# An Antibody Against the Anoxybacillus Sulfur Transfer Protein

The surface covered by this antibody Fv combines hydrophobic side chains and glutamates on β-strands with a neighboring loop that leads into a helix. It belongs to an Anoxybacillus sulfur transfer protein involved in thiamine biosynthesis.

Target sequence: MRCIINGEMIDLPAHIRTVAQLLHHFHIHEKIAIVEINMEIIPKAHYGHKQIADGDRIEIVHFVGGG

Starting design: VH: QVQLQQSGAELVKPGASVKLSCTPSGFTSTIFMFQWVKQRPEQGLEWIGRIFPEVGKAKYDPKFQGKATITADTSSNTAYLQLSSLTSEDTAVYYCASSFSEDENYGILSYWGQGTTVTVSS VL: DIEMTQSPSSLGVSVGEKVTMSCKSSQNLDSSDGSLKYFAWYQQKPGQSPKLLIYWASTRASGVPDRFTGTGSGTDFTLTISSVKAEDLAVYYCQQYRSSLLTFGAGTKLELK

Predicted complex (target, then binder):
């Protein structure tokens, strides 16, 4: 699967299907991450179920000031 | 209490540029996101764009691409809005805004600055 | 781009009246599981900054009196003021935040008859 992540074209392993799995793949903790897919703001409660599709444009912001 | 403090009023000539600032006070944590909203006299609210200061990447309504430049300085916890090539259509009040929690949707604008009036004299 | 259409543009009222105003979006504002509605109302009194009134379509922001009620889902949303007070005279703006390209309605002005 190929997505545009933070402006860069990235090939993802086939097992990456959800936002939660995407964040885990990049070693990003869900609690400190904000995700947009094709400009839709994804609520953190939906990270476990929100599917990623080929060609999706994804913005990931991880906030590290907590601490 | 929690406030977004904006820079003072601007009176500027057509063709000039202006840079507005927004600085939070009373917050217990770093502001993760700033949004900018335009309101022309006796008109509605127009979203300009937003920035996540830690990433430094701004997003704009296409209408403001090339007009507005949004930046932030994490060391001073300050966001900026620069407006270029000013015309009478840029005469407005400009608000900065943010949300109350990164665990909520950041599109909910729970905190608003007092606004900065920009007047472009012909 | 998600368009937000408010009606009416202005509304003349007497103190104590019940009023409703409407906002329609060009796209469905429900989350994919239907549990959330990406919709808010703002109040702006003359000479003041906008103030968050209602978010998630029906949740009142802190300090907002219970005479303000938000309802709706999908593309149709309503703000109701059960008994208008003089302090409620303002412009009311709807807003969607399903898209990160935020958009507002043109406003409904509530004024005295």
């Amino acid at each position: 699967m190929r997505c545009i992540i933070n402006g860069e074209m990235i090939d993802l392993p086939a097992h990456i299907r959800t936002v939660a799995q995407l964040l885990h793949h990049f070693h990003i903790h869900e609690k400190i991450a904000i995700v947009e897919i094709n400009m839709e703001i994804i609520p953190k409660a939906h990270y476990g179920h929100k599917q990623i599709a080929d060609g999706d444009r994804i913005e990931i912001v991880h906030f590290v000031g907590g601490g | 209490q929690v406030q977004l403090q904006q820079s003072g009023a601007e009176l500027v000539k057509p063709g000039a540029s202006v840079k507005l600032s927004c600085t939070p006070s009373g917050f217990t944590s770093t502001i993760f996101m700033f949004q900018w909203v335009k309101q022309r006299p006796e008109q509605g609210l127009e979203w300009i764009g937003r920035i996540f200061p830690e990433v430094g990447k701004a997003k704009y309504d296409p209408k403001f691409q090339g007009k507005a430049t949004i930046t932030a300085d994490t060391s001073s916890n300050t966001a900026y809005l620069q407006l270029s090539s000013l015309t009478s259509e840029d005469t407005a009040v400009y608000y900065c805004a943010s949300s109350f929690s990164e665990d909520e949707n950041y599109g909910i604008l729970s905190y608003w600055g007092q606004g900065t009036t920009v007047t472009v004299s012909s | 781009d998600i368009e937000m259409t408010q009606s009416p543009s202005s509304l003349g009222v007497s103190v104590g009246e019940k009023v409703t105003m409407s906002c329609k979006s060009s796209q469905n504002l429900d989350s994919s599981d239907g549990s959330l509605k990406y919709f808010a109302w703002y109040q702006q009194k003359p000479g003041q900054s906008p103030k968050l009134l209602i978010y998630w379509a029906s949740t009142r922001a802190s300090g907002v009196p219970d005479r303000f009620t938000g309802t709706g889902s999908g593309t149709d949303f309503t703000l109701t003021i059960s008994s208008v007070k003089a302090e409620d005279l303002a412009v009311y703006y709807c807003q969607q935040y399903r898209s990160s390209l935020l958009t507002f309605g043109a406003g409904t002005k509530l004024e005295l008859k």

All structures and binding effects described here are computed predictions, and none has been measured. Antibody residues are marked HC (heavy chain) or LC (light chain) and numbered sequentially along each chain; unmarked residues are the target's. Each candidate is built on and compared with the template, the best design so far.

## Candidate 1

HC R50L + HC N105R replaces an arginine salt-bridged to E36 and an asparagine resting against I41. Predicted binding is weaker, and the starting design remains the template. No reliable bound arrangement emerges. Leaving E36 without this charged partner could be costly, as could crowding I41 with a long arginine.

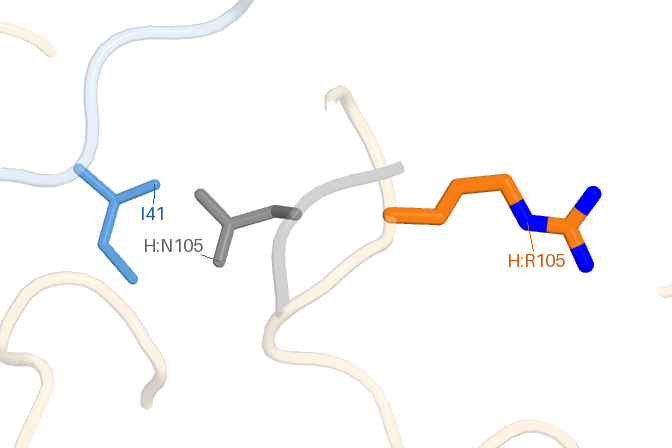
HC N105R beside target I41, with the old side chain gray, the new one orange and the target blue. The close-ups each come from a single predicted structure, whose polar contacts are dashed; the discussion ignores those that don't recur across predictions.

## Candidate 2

+ + +

What is being asked: From the listing above, repeat exactly the lines starting at the line that includes "The surface covered" and ending at the line that includes "Predicted complex (target, then", with nothing outside that span.

Exercise answer:
The surface covered by this antibody Fv combines hydrophobic side chains and glutamates on β-strands with a neighboring loop that leads into a helix. It belongs to an Anoxybacillus sulfur transfer protein involved in thiamine biosynthesis.

Target sequence: MRCIINGEMIDLPAHIRTVAQLLHHFHIHEKIAIVEINMEIIPKAHYGHKQIADGDRIEIVHFVGGG

Starting design: VH: QVQLQQSGAELVKPGASVKLSCTPSGFTSTIFMFQWVKQRPEQGLEWIGRIFPEVGKAKYDPKFQGKATITADTSSNTAYLQLSSLTSEDTAVYYCASSFSEDENYGILSYWGQGTTVTVSS VL: DIEMTQSPSSLGVSVGEKVTMSCKSSQNLDSSDGSLKYFAWYQQKPGQSPKLLIYWASTRASGVPDRFTGTGSGTDFTLTISSVKAEDLAVYYCQQYRSSLLTFGAGTKLELK

Predicted complex (target, then binder):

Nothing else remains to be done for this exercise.